MATERIAL TO PROCESS below:
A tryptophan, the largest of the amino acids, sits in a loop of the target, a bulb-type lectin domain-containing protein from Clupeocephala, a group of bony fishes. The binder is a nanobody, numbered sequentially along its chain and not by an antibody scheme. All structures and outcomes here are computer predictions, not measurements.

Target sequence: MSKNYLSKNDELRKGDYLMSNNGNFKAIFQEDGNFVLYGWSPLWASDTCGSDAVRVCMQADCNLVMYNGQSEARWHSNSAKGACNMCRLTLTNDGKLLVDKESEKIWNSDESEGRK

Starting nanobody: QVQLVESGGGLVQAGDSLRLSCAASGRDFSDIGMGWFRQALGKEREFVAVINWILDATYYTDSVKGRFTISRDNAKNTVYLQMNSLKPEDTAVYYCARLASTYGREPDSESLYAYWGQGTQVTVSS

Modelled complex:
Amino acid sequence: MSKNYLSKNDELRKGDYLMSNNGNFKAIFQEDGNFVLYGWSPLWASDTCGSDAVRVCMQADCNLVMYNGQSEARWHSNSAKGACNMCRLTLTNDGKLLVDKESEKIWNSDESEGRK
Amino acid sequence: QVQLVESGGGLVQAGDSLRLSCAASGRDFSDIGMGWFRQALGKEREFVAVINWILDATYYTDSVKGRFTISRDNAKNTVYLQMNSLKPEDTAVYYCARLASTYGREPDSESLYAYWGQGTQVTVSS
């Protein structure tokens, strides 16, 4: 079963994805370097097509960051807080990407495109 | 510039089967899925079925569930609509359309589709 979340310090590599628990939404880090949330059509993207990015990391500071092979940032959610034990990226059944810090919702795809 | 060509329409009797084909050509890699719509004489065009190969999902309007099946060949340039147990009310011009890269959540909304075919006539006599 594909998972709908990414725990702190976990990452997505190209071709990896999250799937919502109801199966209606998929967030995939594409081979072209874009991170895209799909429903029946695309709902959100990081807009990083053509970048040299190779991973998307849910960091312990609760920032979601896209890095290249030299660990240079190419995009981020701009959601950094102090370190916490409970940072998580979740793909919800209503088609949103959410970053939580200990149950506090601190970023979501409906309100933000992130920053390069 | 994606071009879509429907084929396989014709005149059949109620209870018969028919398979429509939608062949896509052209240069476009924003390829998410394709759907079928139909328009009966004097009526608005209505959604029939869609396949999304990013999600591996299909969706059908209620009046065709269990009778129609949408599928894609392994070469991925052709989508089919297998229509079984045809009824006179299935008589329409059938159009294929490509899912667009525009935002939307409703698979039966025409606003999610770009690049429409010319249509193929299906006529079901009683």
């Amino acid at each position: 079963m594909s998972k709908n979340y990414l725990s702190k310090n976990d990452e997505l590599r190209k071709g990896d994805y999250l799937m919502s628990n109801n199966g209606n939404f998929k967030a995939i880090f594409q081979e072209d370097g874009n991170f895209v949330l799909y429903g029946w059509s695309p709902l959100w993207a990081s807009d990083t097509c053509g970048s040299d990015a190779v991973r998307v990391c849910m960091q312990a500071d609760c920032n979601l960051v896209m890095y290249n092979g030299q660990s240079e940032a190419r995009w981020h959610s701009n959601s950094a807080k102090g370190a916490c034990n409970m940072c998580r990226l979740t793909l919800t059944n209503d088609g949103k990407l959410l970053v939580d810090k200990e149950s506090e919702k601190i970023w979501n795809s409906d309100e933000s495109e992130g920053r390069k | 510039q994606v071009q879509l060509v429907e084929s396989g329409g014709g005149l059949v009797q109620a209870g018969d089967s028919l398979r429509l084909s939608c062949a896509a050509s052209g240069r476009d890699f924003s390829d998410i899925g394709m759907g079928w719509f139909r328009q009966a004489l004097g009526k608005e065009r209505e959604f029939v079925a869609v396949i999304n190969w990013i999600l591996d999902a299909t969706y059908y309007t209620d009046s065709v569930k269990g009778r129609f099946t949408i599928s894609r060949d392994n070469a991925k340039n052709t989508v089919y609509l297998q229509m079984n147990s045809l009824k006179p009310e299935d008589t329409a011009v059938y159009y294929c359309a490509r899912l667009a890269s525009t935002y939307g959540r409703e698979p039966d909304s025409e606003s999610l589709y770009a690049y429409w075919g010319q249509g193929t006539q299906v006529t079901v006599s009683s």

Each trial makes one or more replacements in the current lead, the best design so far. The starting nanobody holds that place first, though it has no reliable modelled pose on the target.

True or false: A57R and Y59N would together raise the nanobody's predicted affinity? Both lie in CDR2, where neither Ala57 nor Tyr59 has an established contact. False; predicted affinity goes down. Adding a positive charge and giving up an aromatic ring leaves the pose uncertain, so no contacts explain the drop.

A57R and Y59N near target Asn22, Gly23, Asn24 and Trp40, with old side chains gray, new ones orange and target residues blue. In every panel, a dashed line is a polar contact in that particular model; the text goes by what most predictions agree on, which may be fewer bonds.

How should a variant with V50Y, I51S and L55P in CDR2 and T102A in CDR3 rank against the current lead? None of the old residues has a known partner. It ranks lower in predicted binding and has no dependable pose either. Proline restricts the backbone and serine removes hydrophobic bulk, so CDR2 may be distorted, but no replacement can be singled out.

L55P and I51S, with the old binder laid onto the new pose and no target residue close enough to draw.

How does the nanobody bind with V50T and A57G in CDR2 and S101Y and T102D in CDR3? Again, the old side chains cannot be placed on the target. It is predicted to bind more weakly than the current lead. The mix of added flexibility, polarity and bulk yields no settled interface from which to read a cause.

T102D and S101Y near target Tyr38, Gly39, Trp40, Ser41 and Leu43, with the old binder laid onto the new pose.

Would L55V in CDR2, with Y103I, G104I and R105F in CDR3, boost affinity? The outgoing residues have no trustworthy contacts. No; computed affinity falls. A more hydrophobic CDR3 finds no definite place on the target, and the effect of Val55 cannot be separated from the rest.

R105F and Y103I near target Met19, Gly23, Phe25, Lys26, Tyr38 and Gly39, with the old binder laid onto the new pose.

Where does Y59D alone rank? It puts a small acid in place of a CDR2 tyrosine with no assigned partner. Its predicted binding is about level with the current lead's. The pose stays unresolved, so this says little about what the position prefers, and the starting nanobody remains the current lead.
End of MATERIAL TO PROCESS.
— EXERCISE DIRECTIONS —
Write out each line above that contains the word "sequence".

— ANSWER BOX —
Target sequence: MSKNYLSKNDELRKGDYLMSNNGNFKAIFQEDGNFVLYGWSPLWASDTCGSDAVRVCMQADCNLVMYNGQSEARWHSNSAKGACNMCRLTLTNDGKLLVDKESEKIWNSDESEGRK
Amino acid sequence: MSKNYLSKNDELRKGDYLMSNNGNFKAIFQEDGNFVLYGWSPLWASDTCGSDAVRVCMQADCNLVMYNGQSEARWHSNSAKGACNMCRLTLTNDGKLLVDKESEKIWNSDESEGRK
Amino acid sequence: QVQLVESGGGLVQAGDSLRLSCAASGRDFSDIGMGWFRQALGKEREFVAVINWILDATYYTDSVKGRFTISRDNAKNTVYLQMNSLKPEDTAVYYCARLASTYGREPDSESLYAYWGQGTQVTVSS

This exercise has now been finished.